**Provided records**:
- Opening Delimiter -

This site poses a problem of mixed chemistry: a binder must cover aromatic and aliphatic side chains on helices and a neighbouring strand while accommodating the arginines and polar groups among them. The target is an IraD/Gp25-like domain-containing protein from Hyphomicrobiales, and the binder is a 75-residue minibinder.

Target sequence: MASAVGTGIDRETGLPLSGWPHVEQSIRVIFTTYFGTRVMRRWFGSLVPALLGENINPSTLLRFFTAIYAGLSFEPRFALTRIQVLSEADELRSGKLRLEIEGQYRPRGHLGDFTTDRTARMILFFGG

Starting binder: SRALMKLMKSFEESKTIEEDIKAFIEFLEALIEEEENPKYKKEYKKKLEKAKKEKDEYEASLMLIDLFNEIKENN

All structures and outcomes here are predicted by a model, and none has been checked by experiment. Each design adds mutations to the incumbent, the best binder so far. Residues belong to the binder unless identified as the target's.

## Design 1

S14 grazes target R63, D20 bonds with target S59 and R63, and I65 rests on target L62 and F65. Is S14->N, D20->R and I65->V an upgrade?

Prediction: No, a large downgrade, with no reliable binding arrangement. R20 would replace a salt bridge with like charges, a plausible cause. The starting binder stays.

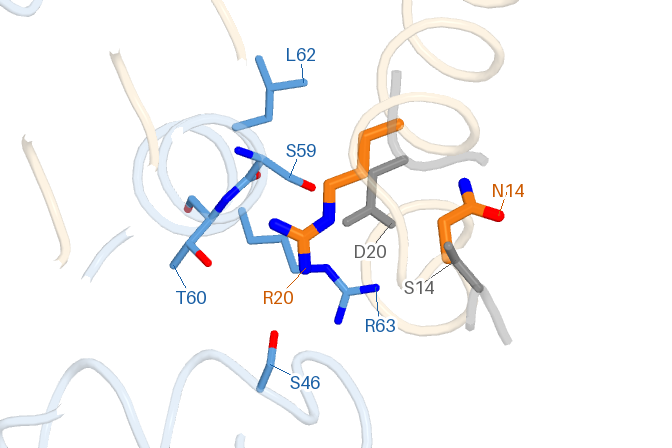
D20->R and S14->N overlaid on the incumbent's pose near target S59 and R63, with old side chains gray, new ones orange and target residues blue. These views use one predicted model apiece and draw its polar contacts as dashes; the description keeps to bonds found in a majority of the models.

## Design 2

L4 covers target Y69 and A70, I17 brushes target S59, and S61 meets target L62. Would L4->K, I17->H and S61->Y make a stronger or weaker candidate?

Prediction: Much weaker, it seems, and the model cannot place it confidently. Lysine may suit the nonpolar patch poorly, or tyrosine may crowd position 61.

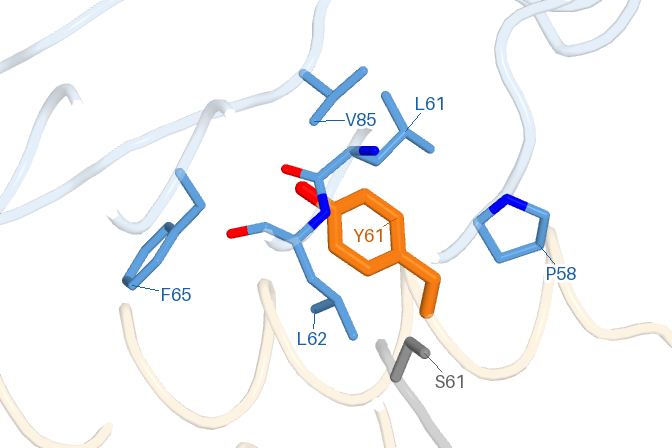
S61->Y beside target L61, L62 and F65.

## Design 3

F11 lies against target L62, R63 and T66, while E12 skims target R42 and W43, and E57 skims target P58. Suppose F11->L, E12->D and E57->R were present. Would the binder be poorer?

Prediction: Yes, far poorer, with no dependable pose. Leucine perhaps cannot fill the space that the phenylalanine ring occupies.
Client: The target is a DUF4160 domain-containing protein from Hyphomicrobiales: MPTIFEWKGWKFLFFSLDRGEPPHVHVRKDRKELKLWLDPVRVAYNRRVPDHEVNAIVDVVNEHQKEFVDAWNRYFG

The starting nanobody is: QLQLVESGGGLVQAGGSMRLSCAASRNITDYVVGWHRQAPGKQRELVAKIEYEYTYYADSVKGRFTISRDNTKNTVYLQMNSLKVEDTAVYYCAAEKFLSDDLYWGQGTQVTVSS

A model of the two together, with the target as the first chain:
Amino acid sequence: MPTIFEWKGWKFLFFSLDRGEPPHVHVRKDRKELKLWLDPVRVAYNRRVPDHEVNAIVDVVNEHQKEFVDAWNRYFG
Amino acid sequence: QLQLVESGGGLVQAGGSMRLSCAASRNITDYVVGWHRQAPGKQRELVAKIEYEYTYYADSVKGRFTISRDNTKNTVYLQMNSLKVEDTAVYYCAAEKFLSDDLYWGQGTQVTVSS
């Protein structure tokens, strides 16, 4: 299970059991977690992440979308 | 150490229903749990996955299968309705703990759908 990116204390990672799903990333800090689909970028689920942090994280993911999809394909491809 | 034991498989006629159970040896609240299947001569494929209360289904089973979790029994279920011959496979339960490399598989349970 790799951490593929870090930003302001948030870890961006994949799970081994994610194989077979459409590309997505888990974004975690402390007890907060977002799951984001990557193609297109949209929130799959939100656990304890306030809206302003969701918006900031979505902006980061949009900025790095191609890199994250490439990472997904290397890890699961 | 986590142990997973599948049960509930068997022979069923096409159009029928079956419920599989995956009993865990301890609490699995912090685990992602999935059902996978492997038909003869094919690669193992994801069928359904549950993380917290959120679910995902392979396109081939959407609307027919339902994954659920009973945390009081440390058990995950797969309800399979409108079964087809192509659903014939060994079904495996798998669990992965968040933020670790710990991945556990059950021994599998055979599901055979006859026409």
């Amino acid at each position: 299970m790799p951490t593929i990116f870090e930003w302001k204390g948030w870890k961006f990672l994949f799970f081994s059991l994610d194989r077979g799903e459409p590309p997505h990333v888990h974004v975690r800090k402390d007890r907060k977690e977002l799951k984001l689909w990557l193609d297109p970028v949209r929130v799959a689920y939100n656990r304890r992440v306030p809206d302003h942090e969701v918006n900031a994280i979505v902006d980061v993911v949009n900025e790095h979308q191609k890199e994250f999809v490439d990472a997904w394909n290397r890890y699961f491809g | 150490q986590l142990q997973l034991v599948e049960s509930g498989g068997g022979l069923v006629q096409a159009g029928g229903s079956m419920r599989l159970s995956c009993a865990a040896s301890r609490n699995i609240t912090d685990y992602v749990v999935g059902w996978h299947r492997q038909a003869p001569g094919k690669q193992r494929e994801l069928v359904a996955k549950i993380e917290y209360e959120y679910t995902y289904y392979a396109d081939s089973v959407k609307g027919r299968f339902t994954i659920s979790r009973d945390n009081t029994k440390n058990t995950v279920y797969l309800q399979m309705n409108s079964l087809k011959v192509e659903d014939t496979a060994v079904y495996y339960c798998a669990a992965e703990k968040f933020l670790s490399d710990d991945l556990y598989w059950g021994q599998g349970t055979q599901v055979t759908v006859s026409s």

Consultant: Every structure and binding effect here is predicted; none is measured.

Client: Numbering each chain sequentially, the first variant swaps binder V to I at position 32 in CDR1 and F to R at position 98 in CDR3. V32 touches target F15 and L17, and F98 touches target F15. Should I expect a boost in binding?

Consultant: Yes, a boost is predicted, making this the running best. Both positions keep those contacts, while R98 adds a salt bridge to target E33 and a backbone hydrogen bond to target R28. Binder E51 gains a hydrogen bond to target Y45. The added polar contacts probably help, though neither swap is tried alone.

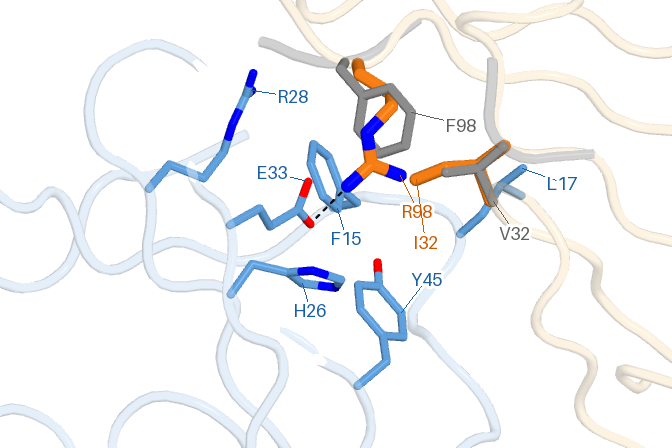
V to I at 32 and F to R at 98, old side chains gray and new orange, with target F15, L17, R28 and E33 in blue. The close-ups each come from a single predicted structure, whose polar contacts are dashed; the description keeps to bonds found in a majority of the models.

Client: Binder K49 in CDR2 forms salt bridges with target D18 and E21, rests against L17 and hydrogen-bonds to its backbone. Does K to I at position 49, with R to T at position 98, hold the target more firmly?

- Closing Delimiter -

**What is required**: Which lines of the records above hold the word "first"? Copy each of them.

**Output of the task**:
A model of the two together, with the target as the first chain:
Client: Numbering each chain sequentially, the first variant swaps binder V to I at position 32 in CDR1 and F to R at position 98 in CDR3. V32 touches target F15 and L17, and F98 touches target F15. Should I expect a boost in binding?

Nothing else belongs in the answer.